» Problem statement
Listed below are entries; give the number of lines among them that include "consequence", and only that number.

» Source records
+--
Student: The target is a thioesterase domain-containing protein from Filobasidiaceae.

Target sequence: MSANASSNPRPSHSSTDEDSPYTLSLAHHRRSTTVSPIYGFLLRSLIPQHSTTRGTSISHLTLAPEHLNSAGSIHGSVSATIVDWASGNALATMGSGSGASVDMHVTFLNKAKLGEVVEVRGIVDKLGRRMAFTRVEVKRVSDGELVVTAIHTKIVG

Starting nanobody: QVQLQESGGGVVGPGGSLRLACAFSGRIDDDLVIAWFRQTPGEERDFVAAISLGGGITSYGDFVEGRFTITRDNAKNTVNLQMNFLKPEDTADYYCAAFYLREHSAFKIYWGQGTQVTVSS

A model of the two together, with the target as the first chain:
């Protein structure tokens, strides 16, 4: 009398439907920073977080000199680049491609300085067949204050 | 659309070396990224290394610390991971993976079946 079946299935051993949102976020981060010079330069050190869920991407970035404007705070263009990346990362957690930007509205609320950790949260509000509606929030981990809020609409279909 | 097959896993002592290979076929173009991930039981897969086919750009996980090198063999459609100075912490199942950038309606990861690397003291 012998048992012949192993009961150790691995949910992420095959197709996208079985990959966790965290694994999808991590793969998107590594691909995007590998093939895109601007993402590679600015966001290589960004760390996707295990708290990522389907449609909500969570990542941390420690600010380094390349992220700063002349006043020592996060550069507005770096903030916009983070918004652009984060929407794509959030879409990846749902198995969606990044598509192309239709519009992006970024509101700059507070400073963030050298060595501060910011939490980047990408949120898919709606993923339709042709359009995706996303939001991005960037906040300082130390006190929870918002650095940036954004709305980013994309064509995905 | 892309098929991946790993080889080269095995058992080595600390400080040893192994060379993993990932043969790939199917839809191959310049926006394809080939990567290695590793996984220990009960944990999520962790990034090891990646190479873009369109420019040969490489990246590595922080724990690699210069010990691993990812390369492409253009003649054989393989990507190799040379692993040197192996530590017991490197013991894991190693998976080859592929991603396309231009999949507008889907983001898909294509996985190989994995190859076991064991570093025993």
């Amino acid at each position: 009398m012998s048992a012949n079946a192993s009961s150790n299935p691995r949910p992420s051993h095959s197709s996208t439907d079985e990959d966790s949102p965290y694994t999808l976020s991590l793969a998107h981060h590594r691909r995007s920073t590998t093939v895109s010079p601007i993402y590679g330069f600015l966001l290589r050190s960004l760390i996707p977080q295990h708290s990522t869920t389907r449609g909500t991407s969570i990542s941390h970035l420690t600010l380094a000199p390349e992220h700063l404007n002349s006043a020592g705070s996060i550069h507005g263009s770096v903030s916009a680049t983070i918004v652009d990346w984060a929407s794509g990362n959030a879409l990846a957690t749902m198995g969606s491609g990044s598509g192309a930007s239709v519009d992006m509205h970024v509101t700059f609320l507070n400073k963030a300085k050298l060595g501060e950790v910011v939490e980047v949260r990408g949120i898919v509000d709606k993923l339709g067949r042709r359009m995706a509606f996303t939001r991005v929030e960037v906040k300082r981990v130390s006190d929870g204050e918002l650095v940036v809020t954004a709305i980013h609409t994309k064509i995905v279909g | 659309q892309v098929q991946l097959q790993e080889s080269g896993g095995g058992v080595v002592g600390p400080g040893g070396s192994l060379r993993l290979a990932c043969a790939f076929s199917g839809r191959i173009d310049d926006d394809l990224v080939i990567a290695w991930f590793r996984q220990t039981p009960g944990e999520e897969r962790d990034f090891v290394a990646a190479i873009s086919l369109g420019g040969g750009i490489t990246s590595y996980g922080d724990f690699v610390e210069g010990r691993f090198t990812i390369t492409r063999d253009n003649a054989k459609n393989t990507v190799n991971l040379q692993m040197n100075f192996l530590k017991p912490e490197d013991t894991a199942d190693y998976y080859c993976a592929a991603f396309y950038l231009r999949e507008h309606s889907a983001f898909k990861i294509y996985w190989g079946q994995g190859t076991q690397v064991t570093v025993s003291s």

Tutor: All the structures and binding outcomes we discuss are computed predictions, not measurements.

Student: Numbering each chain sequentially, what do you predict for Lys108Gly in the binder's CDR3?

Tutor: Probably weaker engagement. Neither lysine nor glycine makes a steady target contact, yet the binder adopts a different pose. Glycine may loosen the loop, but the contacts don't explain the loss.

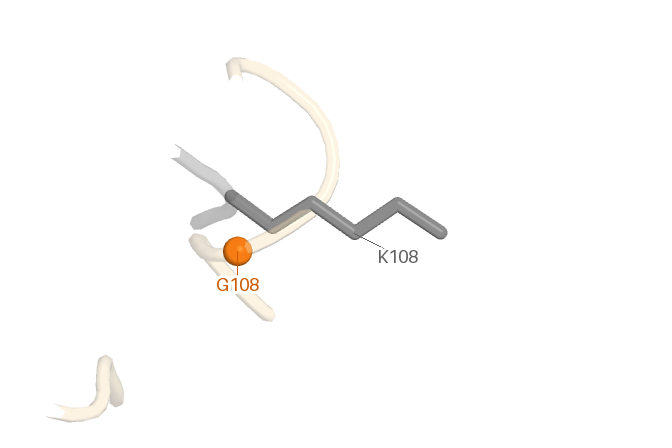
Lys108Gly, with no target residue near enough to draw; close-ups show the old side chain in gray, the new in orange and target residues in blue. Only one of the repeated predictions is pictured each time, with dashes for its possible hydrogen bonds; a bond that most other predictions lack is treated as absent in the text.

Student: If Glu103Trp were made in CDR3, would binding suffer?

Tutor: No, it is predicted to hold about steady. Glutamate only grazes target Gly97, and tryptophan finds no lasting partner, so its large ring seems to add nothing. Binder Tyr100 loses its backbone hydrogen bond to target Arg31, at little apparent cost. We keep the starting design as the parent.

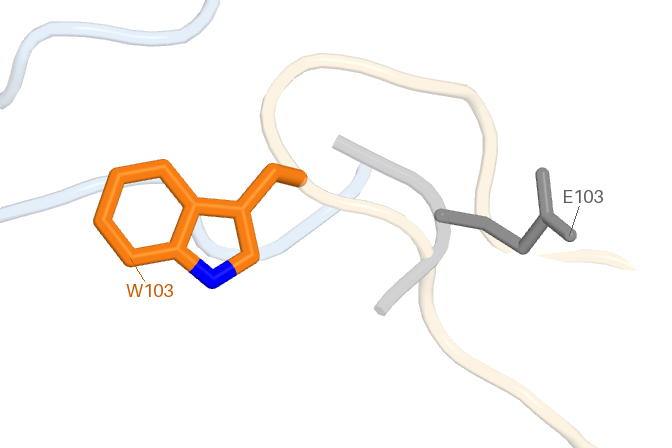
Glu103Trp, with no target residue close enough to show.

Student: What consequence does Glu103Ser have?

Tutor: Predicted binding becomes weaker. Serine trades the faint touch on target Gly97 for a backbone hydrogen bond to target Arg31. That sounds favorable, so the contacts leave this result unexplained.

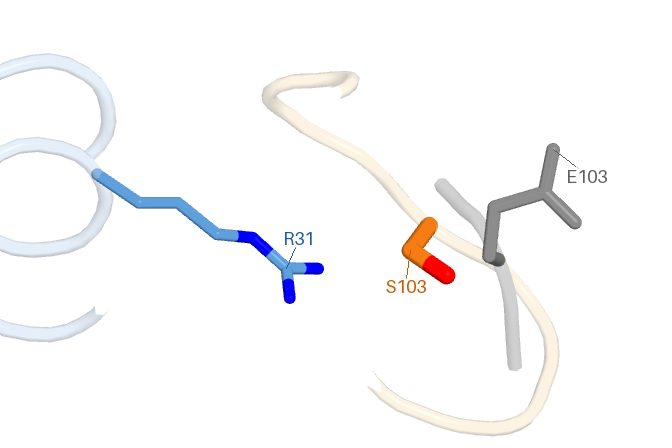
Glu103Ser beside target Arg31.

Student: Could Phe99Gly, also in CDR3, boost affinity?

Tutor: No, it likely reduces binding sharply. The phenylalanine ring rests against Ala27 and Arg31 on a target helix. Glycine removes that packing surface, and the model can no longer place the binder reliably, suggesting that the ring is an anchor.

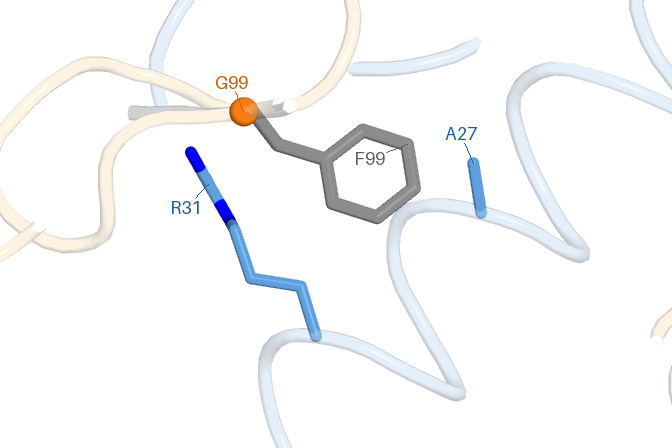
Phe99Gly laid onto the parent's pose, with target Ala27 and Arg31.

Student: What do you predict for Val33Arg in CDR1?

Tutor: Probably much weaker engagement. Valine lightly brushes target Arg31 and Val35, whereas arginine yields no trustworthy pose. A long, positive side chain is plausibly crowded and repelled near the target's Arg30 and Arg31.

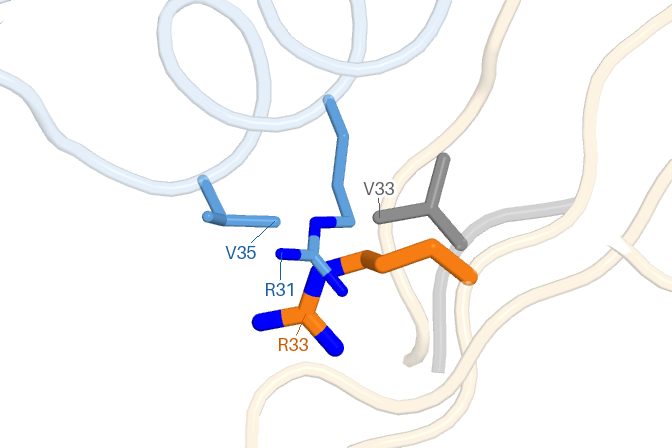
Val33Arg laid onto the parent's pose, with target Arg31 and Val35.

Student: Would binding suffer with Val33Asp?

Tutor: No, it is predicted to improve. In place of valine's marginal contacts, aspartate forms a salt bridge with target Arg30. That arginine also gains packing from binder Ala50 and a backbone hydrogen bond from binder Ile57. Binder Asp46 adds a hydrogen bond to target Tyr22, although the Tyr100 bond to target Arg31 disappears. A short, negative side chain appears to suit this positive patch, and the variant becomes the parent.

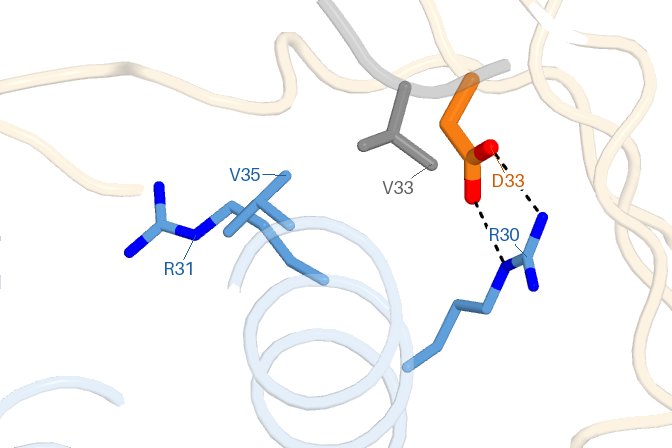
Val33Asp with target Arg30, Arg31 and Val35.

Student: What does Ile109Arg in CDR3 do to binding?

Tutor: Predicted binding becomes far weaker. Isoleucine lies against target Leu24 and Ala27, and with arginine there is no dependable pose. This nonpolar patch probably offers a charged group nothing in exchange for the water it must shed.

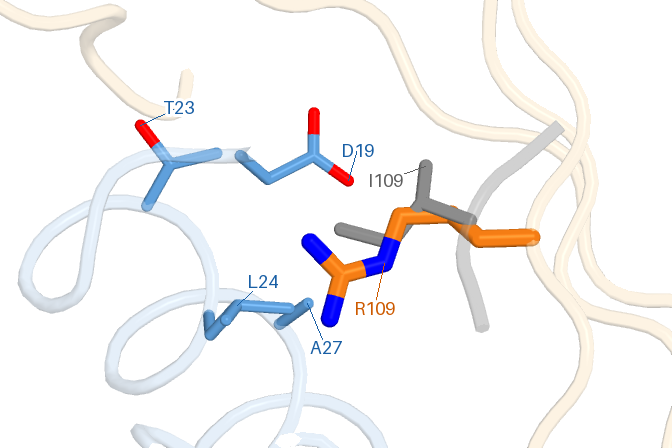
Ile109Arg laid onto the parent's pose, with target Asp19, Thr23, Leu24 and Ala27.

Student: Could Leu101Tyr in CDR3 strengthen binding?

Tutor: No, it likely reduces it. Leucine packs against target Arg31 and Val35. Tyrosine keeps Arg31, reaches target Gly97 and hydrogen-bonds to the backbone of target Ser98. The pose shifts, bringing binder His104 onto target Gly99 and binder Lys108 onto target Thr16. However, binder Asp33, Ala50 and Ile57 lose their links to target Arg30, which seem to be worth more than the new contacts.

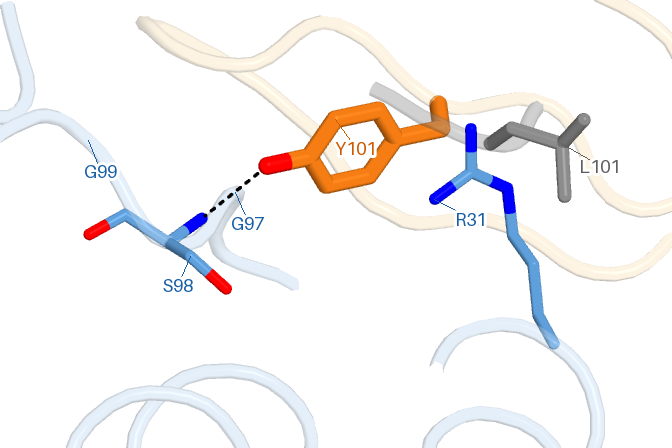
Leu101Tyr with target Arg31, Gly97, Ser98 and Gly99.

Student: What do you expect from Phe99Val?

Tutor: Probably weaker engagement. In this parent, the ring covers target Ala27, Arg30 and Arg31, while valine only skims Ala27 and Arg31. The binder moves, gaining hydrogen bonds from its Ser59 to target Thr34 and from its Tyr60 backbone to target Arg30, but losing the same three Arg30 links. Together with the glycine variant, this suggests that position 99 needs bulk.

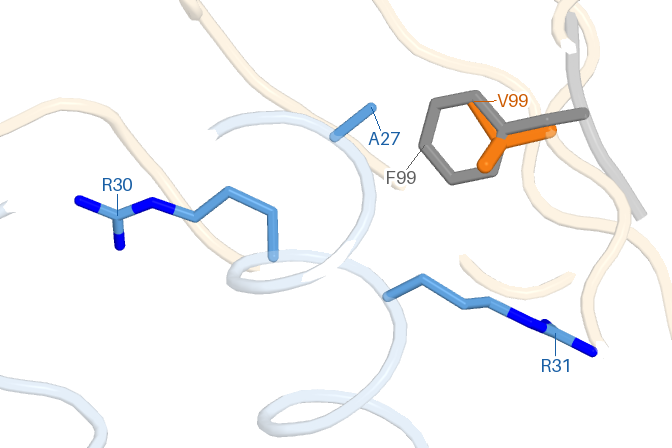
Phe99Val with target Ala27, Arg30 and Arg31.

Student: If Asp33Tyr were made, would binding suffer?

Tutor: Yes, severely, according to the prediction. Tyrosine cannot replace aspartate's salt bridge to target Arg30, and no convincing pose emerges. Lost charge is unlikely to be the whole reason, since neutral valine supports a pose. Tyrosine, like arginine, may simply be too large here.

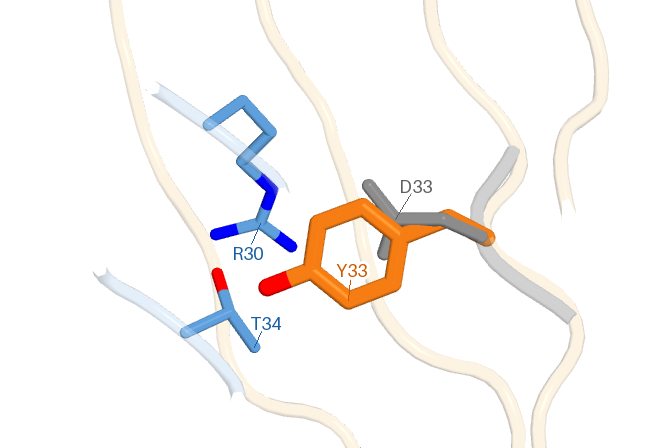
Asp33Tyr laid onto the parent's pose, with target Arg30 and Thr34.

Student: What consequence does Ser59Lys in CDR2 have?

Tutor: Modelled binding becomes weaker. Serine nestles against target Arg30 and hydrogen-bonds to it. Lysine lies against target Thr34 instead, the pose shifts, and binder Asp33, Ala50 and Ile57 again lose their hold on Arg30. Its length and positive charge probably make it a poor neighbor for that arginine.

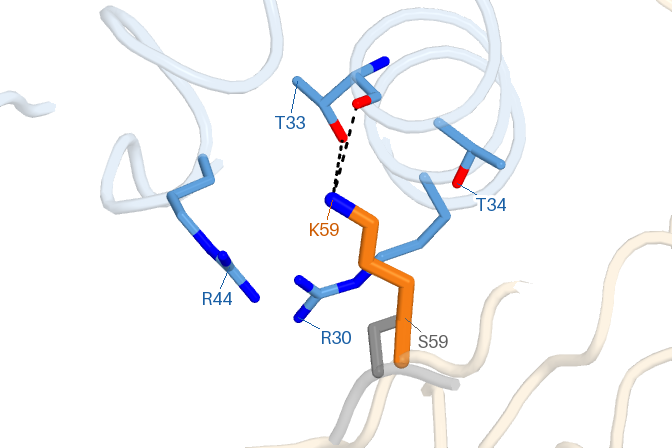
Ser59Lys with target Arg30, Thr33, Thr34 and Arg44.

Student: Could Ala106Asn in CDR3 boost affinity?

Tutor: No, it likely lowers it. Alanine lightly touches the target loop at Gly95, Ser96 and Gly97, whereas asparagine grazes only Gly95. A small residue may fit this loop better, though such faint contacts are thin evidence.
+--
» Answer space
2